The Search - How Google and its Rivals Rewrote the Rules of Business and Transformed Our Culture
Published 2005
The rise of Google is one of the most amazing stories of our time. Jumping into the search industry long after Yahoo!, AltaVista, Lycos, and other competitors, Google offered a radical new approach to search, redefined the idea of viral marketing, and in just seven years became the largest IPO in the history of Silicon Valley. Google's enormous impact straddles the worlds of technology, marketing, finance, media, culture, dating, job hunting, and just about every other sphere of human interest.

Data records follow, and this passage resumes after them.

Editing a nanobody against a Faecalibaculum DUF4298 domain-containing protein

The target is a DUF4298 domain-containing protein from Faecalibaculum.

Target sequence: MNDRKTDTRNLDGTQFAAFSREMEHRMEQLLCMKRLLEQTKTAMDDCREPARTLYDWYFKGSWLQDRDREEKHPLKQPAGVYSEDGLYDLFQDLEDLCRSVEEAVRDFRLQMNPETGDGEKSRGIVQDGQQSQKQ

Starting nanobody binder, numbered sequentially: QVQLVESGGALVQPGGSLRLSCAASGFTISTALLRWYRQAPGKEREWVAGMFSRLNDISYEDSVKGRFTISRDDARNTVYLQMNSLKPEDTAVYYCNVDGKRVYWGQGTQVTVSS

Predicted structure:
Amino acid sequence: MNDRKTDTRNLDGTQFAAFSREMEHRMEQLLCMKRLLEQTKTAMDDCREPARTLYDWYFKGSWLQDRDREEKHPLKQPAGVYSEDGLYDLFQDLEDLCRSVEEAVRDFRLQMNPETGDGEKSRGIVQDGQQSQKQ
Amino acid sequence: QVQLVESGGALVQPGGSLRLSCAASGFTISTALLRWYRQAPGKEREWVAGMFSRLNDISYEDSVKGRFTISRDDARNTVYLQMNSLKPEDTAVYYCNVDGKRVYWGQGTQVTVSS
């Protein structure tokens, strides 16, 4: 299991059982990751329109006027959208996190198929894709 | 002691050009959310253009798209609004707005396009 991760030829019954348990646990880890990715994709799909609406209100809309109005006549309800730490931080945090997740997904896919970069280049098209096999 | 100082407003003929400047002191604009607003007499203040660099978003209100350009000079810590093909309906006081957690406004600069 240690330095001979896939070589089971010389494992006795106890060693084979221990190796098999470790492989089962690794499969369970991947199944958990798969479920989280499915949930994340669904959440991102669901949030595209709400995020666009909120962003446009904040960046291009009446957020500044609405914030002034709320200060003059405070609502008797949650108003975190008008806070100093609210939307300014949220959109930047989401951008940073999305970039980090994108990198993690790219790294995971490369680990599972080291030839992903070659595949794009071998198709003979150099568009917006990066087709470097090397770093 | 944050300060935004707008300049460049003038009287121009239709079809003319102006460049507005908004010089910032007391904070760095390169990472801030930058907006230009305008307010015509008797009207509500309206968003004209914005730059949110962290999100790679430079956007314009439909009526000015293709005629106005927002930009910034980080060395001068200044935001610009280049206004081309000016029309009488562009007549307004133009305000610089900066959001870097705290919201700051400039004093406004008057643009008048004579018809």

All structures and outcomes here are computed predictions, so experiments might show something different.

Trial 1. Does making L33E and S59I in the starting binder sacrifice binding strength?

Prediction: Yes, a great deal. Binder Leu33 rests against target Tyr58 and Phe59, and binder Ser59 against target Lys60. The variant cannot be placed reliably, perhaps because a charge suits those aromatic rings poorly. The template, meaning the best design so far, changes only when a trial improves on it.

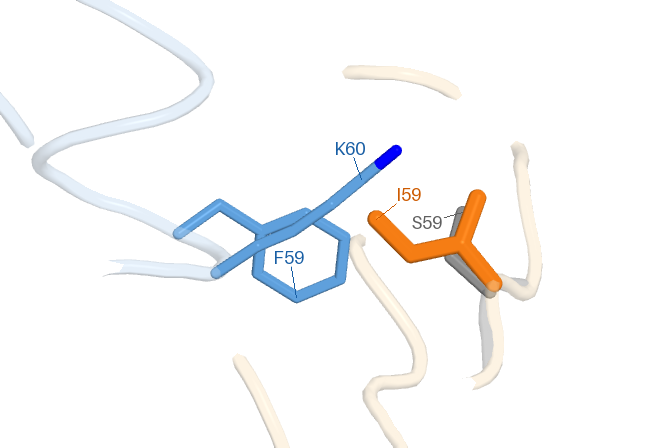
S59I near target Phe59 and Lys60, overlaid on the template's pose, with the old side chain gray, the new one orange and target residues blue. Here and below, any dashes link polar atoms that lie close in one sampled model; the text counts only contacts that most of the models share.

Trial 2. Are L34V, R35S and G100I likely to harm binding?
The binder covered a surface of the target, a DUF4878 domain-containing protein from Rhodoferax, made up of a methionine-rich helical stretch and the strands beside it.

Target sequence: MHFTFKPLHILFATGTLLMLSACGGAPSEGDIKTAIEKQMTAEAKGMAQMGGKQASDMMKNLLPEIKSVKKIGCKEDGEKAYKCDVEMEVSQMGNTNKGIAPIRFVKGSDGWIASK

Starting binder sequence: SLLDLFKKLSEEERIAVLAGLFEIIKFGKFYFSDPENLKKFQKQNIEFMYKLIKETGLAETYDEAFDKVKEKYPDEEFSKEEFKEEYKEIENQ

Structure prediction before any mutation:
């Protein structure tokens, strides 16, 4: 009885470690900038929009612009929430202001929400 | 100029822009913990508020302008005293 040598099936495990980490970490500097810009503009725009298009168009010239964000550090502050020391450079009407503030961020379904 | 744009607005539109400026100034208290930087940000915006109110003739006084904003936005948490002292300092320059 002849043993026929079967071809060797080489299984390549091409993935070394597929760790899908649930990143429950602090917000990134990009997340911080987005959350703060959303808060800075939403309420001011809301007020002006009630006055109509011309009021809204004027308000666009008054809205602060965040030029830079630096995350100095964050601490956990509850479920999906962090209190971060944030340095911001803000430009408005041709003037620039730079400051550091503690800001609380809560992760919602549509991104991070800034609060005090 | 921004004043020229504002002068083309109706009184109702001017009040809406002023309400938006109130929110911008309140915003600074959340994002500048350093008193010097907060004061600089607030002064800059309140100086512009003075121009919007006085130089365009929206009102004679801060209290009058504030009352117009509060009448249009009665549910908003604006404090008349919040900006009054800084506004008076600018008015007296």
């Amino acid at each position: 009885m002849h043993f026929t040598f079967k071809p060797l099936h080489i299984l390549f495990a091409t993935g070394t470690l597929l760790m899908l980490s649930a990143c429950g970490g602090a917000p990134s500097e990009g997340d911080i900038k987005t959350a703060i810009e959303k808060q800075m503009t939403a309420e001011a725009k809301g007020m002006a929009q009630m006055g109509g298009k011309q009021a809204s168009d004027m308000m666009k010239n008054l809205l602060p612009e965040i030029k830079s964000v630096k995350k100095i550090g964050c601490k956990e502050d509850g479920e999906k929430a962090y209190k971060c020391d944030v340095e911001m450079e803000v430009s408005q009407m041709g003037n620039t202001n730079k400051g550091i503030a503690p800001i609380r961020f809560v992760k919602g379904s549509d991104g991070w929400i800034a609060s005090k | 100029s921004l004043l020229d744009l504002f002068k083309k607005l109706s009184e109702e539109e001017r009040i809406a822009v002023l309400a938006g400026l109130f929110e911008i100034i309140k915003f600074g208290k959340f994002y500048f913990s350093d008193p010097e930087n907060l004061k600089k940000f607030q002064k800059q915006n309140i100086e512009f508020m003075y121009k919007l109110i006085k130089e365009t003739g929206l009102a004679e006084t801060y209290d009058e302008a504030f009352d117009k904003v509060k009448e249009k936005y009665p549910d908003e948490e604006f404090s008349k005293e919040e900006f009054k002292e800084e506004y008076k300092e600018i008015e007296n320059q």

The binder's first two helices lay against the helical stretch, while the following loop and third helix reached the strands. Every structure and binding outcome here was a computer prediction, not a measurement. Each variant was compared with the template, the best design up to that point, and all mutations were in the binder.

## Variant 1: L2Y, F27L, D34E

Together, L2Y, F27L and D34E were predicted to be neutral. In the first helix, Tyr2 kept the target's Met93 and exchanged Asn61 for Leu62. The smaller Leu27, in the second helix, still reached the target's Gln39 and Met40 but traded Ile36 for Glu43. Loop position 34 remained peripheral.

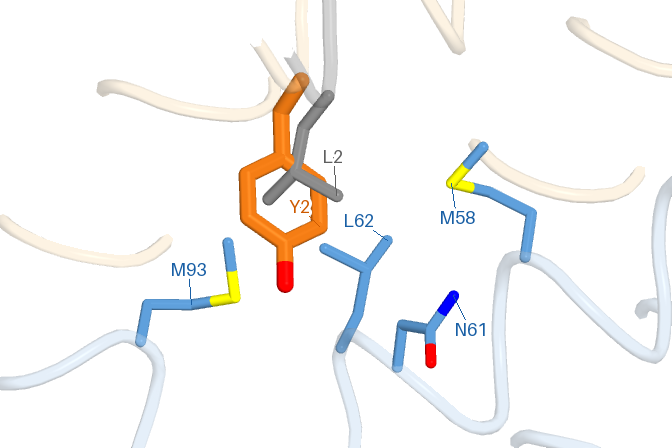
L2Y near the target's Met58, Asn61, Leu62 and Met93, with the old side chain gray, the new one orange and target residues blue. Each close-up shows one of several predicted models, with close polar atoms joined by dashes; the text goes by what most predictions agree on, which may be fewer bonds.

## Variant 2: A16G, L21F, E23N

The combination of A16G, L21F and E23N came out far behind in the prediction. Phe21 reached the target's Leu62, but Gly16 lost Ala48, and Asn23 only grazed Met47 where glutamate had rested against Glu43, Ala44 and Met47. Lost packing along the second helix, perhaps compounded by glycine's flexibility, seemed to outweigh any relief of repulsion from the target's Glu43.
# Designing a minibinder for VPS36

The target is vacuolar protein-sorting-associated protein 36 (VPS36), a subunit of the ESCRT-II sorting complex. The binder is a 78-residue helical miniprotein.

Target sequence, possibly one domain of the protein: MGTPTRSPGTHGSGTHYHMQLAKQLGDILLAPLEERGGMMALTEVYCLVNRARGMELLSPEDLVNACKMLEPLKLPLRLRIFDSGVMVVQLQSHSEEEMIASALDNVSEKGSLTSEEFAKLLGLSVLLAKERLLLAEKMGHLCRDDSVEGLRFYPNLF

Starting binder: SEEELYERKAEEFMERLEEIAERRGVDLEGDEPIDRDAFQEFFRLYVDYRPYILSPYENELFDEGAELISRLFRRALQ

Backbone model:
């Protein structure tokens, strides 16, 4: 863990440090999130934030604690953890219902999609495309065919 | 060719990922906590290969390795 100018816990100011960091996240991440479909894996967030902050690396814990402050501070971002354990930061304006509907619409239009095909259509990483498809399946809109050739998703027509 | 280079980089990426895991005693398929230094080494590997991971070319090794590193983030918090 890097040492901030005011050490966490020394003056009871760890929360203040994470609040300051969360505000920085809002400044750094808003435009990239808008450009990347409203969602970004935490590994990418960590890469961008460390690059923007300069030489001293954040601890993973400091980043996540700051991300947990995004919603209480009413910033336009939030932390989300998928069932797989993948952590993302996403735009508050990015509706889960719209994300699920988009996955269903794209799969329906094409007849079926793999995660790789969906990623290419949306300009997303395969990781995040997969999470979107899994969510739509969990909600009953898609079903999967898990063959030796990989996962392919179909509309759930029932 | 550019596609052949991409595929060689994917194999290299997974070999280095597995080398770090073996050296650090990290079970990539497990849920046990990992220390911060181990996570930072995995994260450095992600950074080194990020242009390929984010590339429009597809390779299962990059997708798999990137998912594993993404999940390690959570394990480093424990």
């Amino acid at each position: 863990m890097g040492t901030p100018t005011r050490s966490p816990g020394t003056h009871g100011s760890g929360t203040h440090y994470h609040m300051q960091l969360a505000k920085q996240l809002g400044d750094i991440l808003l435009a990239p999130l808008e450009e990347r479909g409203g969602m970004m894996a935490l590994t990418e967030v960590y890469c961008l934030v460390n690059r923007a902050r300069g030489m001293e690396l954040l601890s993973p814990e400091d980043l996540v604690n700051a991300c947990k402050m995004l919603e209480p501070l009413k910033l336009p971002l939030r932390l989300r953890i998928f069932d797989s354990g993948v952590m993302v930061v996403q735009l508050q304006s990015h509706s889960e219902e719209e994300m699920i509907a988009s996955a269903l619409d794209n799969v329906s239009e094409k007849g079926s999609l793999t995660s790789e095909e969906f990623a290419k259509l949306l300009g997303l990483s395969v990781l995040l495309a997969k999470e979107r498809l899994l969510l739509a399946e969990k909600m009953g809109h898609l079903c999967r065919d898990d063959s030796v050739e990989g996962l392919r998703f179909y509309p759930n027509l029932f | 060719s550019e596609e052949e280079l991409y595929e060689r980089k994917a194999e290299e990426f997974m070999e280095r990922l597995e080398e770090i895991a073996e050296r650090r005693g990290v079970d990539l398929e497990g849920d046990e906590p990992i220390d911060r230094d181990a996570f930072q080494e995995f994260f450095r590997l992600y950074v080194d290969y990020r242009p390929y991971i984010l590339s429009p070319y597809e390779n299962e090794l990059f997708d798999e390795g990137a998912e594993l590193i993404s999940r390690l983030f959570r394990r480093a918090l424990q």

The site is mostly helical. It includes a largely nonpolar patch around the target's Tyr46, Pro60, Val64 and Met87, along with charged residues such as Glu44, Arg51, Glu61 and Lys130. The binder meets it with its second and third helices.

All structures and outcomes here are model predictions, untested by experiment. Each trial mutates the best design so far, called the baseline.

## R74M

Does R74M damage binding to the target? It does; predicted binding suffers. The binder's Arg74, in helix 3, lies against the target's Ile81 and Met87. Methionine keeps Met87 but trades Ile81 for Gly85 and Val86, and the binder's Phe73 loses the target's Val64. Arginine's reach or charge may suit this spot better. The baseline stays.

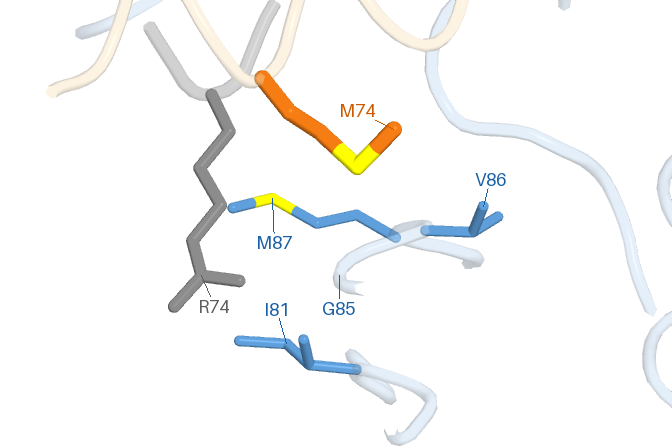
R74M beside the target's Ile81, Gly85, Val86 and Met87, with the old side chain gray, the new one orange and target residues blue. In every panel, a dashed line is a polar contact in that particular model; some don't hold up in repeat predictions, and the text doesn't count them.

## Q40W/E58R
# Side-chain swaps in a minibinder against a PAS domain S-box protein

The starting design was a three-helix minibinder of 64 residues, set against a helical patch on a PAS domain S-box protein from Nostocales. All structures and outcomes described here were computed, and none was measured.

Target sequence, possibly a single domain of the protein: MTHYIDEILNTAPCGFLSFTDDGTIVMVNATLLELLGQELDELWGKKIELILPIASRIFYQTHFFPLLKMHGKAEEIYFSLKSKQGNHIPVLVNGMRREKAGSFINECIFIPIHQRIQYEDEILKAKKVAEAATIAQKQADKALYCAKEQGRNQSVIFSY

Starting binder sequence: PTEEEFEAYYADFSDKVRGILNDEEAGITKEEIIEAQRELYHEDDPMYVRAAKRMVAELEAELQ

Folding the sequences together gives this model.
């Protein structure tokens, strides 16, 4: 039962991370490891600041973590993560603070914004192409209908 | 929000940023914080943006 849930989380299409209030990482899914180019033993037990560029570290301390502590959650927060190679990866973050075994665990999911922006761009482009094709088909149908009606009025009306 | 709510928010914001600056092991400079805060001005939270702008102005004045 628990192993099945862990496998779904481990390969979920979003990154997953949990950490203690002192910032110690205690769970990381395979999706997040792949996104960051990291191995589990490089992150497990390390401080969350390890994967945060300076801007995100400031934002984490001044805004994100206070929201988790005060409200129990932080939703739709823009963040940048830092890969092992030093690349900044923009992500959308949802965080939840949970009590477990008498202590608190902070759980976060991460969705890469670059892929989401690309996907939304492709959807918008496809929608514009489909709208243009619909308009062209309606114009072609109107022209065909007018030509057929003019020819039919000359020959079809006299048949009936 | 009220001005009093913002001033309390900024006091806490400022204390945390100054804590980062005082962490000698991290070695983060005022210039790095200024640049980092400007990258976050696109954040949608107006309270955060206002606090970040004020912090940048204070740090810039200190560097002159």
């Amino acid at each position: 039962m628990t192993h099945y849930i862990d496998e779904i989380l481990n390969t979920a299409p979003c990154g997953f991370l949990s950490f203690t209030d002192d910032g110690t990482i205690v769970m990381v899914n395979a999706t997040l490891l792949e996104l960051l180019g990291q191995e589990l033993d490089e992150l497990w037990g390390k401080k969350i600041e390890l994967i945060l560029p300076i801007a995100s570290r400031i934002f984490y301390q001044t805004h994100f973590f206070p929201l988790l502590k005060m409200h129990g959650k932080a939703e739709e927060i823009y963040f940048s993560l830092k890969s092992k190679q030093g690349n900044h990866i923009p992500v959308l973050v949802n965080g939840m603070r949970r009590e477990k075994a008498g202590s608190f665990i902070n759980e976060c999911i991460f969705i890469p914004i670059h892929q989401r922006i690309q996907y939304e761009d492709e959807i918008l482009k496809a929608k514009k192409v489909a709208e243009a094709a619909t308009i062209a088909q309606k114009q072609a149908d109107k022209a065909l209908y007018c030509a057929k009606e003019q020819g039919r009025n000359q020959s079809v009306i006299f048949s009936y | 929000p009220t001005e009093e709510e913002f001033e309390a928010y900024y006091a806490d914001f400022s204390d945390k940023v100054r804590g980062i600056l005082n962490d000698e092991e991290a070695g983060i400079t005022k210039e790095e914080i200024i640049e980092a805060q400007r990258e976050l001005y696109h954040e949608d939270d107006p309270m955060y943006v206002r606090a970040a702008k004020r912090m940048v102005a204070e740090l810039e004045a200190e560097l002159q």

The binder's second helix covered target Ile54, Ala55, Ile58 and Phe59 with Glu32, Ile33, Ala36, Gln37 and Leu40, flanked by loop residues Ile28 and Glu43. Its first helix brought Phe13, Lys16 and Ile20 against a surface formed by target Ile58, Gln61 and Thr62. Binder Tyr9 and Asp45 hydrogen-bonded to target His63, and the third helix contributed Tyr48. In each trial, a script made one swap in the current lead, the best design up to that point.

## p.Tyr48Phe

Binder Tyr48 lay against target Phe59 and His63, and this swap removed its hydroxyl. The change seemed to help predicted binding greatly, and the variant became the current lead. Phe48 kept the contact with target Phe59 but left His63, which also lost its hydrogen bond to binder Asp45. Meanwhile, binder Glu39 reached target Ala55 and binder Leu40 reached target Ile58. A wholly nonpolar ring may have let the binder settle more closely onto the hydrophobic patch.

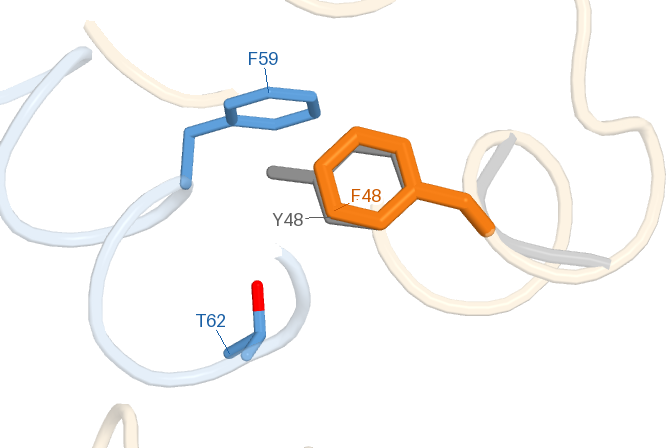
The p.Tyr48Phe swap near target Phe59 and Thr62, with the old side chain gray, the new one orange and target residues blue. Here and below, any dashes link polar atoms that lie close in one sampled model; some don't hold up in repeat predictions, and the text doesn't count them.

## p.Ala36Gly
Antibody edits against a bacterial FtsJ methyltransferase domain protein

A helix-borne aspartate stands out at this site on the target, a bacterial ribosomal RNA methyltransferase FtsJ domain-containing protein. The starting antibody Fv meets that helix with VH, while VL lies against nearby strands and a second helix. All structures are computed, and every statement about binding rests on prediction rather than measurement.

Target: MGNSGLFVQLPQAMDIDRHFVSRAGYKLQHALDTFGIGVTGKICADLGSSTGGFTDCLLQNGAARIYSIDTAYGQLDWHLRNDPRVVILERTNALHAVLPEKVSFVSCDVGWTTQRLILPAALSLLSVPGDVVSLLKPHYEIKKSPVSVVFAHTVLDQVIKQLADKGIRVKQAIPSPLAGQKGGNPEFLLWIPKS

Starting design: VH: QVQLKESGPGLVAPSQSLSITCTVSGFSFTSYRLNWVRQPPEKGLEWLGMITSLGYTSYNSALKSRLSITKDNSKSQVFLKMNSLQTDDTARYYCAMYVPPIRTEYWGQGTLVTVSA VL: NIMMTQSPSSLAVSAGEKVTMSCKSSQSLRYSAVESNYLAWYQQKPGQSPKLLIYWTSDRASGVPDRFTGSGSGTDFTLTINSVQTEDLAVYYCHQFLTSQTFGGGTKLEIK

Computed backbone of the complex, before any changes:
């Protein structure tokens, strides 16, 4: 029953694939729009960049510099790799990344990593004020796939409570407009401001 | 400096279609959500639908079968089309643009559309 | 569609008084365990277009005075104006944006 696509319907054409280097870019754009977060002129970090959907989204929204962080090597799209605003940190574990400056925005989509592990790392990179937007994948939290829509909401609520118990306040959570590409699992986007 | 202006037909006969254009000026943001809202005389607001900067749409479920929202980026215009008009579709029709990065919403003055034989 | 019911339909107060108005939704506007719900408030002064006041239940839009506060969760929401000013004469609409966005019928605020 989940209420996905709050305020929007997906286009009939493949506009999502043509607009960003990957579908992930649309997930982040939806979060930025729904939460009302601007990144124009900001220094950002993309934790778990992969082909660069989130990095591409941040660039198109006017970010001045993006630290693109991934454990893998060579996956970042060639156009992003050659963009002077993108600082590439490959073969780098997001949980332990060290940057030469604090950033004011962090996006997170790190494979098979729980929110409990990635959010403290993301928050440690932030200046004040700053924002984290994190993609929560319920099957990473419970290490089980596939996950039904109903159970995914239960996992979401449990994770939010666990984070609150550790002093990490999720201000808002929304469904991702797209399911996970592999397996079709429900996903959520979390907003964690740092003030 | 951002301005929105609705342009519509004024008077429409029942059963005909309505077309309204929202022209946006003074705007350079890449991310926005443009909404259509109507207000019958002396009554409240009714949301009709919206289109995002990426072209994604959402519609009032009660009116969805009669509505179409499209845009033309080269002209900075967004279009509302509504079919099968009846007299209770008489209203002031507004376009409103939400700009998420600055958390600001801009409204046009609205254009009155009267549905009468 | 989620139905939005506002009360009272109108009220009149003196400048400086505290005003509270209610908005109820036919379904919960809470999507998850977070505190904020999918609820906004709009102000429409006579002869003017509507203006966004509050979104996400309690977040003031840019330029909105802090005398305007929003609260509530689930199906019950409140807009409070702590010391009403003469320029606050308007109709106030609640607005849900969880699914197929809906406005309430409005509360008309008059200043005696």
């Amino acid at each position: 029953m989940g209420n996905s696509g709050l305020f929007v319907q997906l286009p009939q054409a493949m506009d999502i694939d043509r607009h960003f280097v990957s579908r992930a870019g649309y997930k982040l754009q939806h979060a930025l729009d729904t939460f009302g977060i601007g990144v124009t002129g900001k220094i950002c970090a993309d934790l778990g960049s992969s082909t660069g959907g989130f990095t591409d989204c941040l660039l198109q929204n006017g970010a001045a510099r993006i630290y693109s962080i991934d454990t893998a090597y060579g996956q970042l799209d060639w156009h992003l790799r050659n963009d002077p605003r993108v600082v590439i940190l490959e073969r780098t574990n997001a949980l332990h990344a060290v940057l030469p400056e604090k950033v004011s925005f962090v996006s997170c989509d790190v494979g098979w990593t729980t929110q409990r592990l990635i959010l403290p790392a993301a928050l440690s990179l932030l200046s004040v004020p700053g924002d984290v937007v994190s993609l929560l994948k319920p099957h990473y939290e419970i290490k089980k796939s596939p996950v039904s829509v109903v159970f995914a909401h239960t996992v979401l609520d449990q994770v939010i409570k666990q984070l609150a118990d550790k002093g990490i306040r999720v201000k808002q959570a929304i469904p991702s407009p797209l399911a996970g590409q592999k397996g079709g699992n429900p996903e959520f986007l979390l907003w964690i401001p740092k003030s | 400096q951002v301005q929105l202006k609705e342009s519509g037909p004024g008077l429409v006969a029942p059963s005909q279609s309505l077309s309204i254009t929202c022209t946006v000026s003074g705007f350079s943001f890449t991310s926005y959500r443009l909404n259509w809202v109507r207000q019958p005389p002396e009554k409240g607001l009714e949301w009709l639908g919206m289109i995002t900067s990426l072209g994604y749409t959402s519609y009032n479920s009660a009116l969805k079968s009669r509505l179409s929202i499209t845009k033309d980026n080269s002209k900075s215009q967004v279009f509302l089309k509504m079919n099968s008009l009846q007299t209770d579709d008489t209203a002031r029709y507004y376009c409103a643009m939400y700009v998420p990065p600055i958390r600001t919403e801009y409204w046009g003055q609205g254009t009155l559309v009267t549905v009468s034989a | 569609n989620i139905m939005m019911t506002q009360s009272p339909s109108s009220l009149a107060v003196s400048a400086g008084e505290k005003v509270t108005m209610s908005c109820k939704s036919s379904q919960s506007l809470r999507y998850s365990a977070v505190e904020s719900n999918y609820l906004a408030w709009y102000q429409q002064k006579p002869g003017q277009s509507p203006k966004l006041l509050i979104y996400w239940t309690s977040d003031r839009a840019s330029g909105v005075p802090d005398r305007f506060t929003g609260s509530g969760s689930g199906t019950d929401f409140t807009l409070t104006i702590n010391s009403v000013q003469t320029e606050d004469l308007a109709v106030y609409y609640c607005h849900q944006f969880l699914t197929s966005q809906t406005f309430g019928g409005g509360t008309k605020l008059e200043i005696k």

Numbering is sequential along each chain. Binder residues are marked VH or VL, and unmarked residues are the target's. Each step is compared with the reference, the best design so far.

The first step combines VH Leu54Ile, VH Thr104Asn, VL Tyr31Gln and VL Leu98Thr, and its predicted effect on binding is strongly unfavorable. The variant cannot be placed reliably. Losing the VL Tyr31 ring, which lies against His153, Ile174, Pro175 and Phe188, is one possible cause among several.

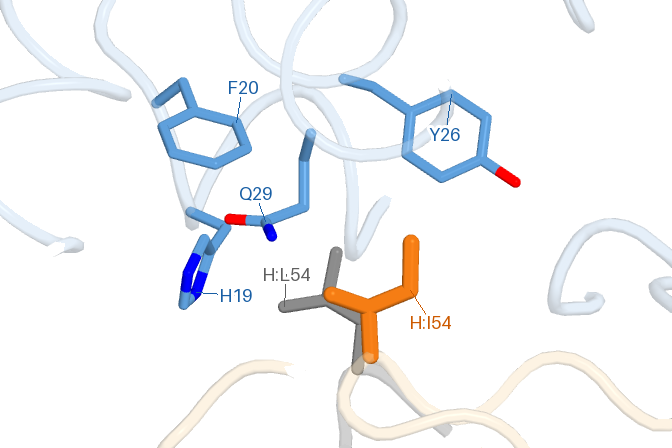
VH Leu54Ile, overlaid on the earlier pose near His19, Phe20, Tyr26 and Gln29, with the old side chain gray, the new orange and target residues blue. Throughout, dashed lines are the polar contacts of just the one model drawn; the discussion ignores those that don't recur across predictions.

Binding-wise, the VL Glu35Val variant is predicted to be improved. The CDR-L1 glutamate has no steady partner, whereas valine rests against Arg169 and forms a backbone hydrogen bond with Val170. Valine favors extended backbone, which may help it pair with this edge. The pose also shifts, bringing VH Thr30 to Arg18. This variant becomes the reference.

And no one is better qualified to explain this entire phenomenon than John Battelle, the acclaimed Silicon Valley journalist who cofounded Wired and founded The Industry Standard. In this fascinating narrative of the past, present, and future of search, Battelle draws on more than 350 interviews with executives at Google, Microsoft, Yahoo!, and other companies, including Google founders Larry Page and Sergey Brin and CEO Eric Schmidt. Battelle explores how search technology works, the amazing power of targeted advertising as a business model, and the frenzy of the Google IPO when the company tried to rewrite the rules of Wall Street and declared don't be evil as one of its core goals. Battelle is equally enlightening about the cultural impact of the search industry. Every day, billions of searches reveal the wants, needs, fears, and obsessions of humankind - an unprecedented record that Battelle calls the database of intentions. What will Google and other companies do with all that information? Will the government regulate the search business? And what happens to privacy when every word ever written about someone is permanently archived and searchable in a fraction of a second? For anyone who wants to understand how Google succeeded and what its success means for all of us, The Search is indispensable.